GPs offer successful therapy too

May 1, 2000
Not to start a heated debate on the topic, but I was bothered by the implication of Terri Gallion-Osman`s response to the article, "The Ease of a Squirt" (January 2000). I felt she was implying that unless periodontally involved patients see a periodontist, they are receiving inadequate care.

Dear RDH:

Not to start a heated debate on the topic, but I was bothered by the implication of Terri Gallion-Osman`s response to the article, "The Ease of a Squirt" (January 2000).
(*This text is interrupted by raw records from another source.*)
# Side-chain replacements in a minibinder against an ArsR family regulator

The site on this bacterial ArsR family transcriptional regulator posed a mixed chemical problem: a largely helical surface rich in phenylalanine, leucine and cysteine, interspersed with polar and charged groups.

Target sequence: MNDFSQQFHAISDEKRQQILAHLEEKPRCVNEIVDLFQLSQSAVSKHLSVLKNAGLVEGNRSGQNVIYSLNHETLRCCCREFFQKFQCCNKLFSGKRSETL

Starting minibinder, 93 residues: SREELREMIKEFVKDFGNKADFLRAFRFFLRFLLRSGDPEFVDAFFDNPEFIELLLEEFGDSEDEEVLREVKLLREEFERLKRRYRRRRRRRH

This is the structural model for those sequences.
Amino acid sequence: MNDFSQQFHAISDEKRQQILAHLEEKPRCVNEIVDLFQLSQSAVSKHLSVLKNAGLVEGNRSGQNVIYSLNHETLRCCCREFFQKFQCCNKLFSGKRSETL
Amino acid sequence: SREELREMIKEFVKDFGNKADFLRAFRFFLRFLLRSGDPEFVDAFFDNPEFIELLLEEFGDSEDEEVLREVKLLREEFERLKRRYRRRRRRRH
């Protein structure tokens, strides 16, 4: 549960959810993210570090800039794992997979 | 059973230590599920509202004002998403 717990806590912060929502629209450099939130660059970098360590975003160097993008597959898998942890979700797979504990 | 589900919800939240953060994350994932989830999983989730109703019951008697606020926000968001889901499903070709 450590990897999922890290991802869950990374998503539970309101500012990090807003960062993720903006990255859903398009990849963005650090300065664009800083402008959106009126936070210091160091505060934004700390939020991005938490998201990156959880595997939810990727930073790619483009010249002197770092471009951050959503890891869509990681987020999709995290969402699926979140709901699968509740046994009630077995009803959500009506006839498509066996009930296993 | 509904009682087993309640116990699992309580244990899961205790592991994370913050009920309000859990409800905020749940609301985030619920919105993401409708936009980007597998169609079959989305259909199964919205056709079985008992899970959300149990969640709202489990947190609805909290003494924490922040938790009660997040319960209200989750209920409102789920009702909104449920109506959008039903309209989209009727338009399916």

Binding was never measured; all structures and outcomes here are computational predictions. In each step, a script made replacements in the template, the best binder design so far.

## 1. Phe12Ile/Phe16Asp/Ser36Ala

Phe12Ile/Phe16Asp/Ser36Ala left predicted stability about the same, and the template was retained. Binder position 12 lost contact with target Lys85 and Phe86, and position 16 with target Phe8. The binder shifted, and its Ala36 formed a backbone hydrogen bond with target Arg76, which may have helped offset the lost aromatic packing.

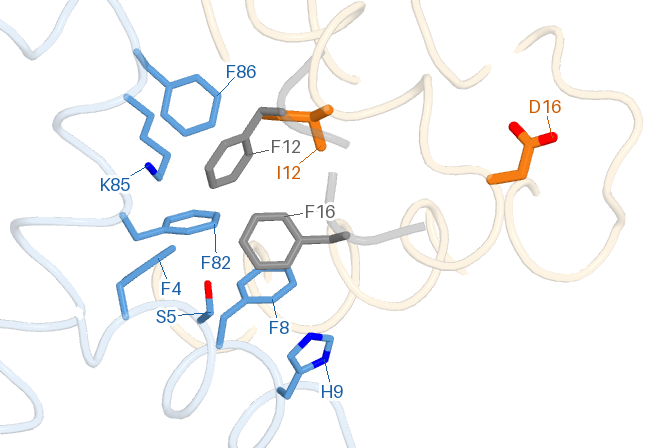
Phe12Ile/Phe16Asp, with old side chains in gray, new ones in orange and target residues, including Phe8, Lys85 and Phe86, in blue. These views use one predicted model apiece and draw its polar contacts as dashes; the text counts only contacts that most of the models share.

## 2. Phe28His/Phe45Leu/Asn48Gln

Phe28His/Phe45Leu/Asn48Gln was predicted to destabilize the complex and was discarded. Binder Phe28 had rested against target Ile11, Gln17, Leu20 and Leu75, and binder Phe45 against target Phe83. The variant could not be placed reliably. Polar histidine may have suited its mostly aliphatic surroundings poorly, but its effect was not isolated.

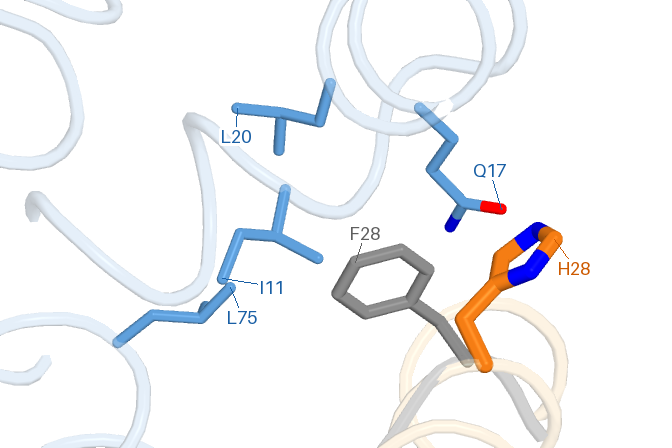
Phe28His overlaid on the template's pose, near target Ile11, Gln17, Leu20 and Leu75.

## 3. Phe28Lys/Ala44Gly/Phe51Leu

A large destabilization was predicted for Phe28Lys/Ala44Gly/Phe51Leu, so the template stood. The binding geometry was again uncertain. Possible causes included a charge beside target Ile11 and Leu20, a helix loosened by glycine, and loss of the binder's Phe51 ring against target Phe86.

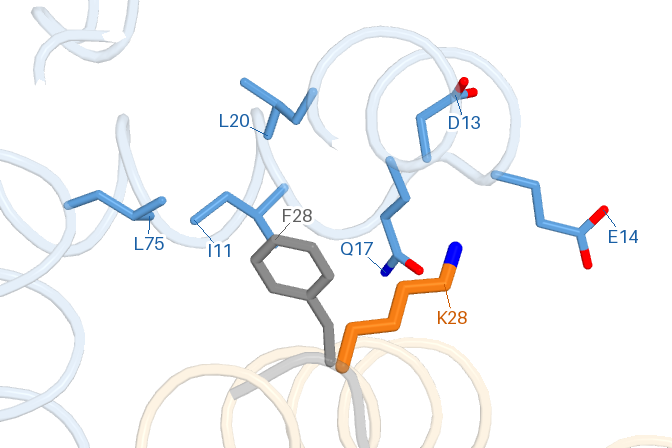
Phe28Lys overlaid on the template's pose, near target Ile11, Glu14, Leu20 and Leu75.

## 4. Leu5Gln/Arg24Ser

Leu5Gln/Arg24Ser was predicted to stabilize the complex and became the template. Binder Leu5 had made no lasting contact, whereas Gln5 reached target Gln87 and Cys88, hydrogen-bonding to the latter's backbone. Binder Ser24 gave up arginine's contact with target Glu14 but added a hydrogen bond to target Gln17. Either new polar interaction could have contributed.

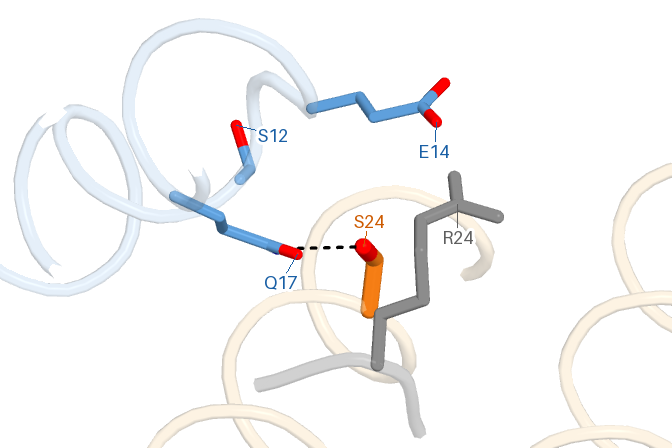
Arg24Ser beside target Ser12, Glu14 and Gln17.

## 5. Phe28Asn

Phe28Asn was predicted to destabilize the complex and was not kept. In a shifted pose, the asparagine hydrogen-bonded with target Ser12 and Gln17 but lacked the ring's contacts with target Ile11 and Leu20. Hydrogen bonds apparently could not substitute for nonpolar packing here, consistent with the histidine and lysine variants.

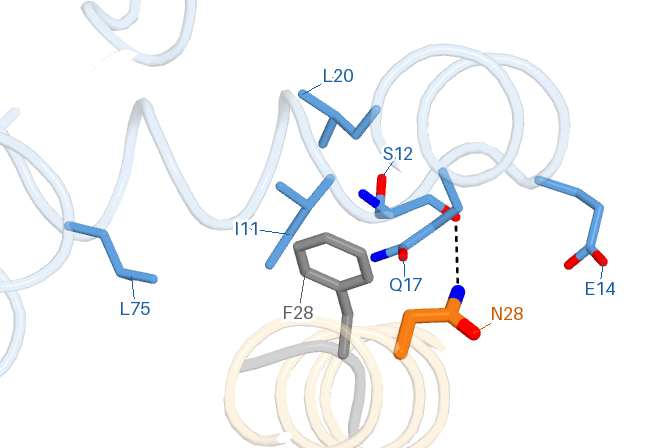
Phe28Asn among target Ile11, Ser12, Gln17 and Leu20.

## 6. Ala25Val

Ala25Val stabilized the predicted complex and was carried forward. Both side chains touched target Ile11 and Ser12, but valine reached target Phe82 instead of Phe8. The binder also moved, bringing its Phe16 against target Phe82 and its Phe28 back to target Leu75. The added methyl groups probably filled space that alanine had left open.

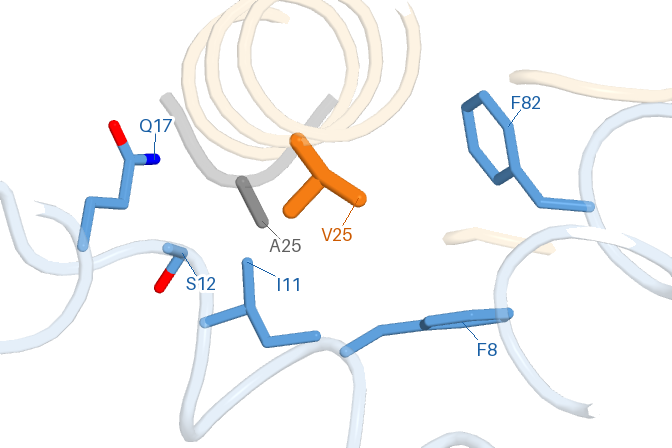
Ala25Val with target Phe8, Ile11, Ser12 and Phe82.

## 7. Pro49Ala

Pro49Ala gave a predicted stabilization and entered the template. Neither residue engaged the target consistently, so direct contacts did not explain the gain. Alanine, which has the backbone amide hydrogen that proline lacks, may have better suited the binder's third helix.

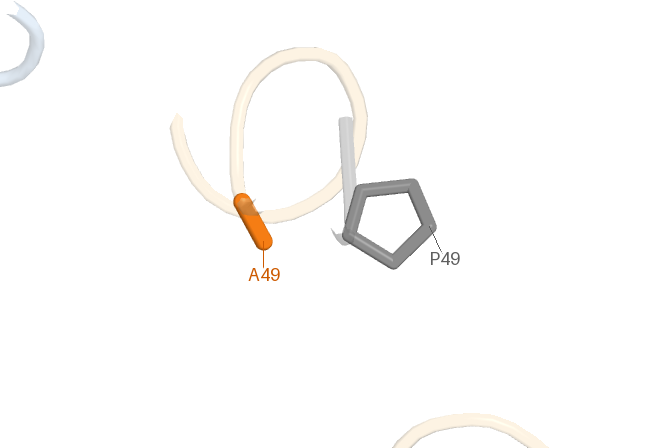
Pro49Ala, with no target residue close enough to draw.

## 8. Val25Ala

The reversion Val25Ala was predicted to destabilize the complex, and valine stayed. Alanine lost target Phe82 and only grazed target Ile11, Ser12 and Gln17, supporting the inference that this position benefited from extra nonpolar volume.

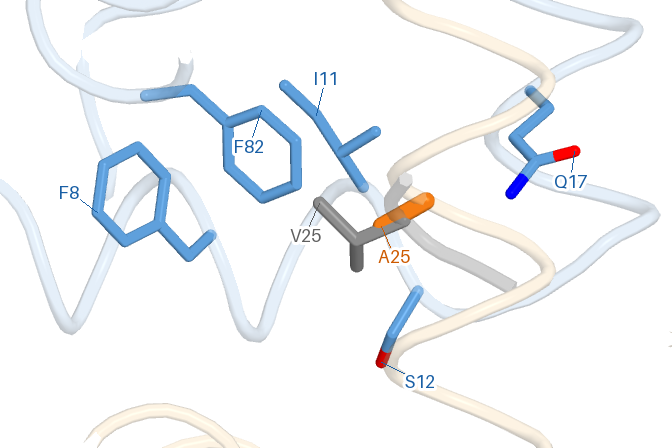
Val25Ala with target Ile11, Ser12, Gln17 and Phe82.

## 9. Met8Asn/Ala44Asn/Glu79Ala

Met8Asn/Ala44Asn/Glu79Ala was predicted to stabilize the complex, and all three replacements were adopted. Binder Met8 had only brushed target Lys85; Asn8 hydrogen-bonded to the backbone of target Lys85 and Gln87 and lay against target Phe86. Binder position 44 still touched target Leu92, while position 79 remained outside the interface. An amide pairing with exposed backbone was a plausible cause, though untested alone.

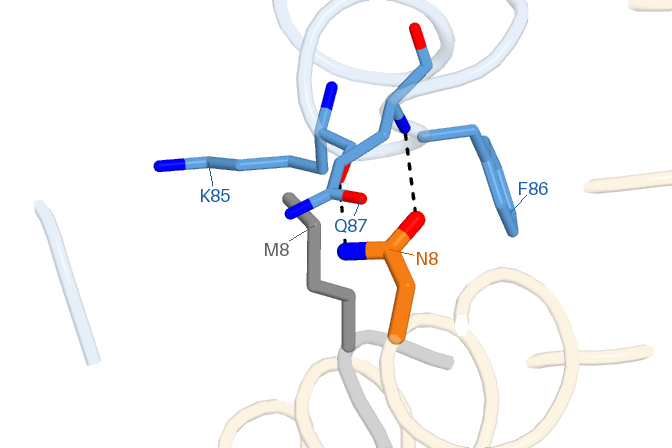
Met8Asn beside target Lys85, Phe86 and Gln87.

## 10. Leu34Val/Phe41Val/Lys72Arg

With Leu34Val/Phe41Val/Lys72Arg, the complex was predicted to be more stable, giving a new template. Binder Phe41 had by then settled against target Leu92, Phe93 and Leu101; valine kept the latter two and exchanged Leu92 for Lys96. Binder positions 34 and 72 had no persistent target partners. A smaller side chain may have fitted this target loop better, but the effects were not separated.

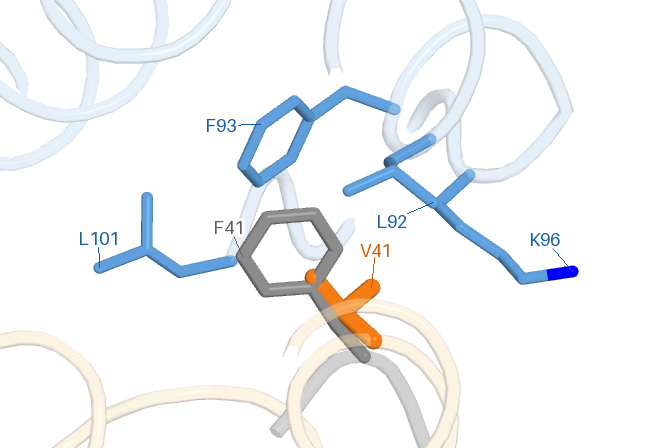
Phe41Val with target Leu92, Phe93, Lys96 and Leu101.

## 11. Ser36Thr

I felt she was implying that unless periodontally involved patients see a periodontist, they are receiving inadequate care.

I work four days a week in a general practice and do 85 percent of the periodontal cases, and have been working one day a week in a periodontal practice where I do 100 percent of the periodontal cases. Do I have more specialized skills one day a week when I am in the periodontist`s office? No! I am a highly skilled, competent practitioner all week long.
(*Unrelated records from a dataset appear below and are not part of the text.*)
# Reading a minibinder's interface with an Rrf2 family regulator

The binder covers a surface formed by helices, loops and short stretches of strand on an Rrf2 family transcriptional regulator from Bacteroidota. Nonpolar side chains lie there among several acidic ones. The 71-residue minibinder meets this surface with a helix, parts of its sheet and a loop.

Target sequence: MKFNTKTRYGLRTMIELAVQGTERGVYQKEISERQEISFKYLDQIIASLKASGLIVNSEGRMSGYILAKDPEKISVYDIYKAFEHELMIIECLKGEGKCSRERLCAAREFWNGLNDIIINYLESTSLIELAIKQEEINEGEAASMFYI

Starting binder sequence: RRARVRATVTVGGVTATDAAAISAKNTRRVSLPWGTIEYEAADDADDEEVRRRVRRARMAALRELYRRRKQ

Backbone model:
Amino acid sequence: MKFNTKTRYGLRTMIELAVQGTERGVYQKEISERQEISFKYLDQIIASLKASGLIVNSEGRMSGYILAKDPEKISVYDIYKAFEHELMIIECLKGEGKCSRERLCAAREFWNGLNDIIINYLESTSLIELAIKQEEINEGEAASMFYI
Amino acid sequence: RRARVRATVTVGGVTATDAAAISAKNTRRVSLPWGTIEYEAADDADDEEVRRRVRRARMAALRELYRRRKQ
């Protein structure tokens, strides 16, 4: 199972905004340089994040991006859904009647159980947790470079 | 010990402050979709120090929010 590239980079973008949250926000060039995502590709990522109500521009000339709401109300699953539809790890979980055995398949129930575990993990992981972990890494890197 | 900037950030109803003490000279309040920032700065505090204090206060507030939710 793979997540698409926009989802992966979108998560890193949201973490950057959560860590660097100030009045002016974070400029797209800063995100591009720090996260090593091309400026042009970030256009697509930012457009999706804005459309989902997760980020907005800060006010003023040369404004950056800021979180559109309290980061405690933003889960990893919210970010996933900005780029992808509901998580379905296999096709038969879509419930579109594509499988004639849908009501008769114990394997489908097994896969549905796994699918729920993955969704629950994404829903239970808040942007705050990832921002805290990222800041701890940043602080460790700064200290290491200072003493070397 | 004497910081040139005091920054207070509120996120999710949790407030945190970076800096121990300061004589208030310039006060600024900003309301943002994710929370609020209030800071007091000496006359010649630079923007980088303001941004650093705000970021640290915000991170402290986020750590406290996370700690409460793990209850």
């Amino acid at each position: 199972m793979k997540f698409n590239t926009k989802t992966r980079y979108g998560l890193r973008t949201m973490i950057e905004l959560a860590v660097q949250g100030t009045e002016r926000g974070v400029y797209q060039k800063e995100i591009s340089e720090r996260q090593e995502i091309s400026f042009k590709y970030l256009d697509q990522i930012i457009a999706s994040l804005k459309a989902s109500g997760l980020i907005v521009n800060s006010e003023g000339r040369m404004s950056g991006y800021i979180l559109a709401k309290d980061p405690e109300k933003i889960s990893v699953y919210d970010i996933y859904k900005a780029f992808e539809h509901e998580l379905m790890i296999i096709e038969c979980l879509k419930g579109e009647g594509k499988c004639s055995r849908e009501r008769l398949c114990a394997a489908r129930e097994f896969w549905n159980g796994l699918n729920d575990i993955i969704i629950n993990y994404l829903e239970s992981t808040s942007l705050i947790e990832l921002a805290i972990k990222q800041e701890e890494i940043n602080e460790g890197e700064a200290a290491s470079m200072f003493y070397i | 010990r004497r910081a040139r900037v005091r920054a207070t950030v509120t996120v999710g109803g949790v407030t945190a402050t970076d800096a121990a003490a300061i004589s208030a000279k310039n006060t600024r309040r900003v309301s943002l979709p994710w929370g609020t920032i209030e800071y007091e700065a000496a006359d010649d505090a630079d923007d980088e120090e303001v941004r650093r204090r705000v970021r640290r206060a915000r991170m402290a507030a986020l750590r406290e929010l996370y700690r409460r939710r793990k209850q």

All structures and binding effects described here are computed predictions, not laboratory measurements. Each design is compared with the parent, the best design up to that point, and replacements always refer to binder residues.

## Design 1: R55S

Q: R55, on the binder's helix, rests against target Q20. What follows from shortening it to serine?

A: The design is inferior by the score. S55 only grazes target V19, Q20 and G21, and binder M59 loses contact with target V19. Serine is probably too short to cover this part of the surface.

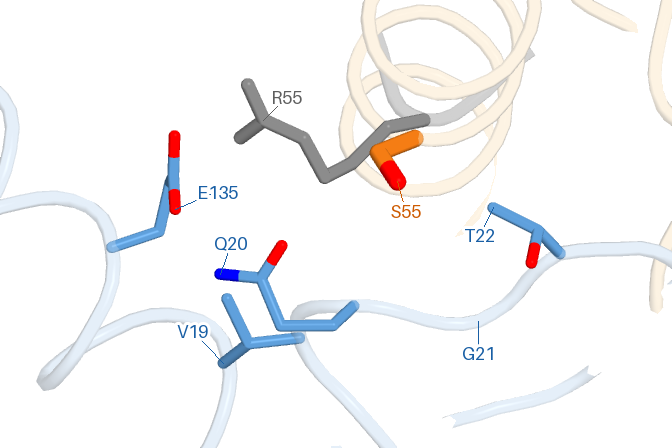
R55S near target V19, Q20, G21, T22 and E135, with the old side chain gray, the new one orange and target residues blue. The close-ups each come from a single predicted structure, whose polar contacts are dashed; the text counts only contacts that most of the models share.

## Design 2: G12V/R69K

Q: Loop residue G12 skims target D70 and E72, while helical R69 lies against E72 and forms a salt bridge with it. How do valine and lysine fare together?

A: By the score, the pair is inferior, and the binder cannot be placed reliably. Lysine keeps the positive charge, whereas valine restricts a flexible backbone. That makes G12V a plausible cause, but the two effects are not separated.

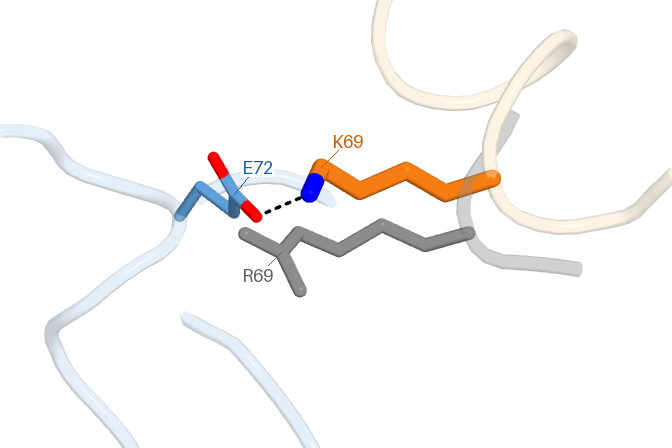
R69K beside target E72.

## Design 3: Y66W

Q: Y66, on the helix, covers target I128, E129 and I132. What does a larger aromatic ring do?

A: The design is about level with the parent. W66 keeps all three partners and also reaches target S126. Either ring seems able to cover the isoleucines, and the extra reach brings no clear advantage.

She states, "It usually takes two years of comprehensive training to prepare or teach a hygienist to meet the challenge of providing quality periodontal therapy to patients, despite previous work experience." Excuse me, what was dental hygiene school all about? What is my day-to-day experience worth?

I do use some of the "so-called `substitute` therapies;" however, we call them "adjunctive therapies." Does one therapy work for all patients? Of course not! In the general practice, we treat patients on an individualized plan. I am as completely capable of providing scaling and root planing procedures within the four walls of the general practice as I am in the periodontal practice.

In the periodontist`s office, it seems to be a "one size fits all" therapy. First, scaling and root planing by the hygienist, then surgery for all remaining pockets over 5mm.

Is this really in the best interest of the patient? I don`t know. Of the patients that I treat in the periodontal practice who have had surgery, the biggest difference that I see is most of them have extreme sensitiviy - not just during maintenance therapy appointments (which precludes being able to use the Cavitron), but cold sensitivity all the time. In the general practice, we offer the patients a choice. We lay out all of the options and they choose whether or not to seek specialized treatment. Some do, some don`t.

Is this supervised neglect? Of course not! This is allowing the patient to make an informed choice. Many patients choose to have scaling and root planing completed in the general office. Why? They know me and the dentist, and trust us.

I have no problem referring to the periodontist if that is what the patient chooses. However, I am finding that it is mostly the Type V refractory cases that aren`t responding to the therapy implemented in the general practice. Is referring them to the periodontist going to make them healthy? No! Will surgery improve their odds? Maybe.

I`m not questioning the value of quality periodontal therapy. I`m just offering the opinion that it can be accomplished successfully in the general practice and that it does not constitute being unaware, unethical, or incompetent as Ms. Gallion-Osmon implies. This is just my own opinion based on my own observations.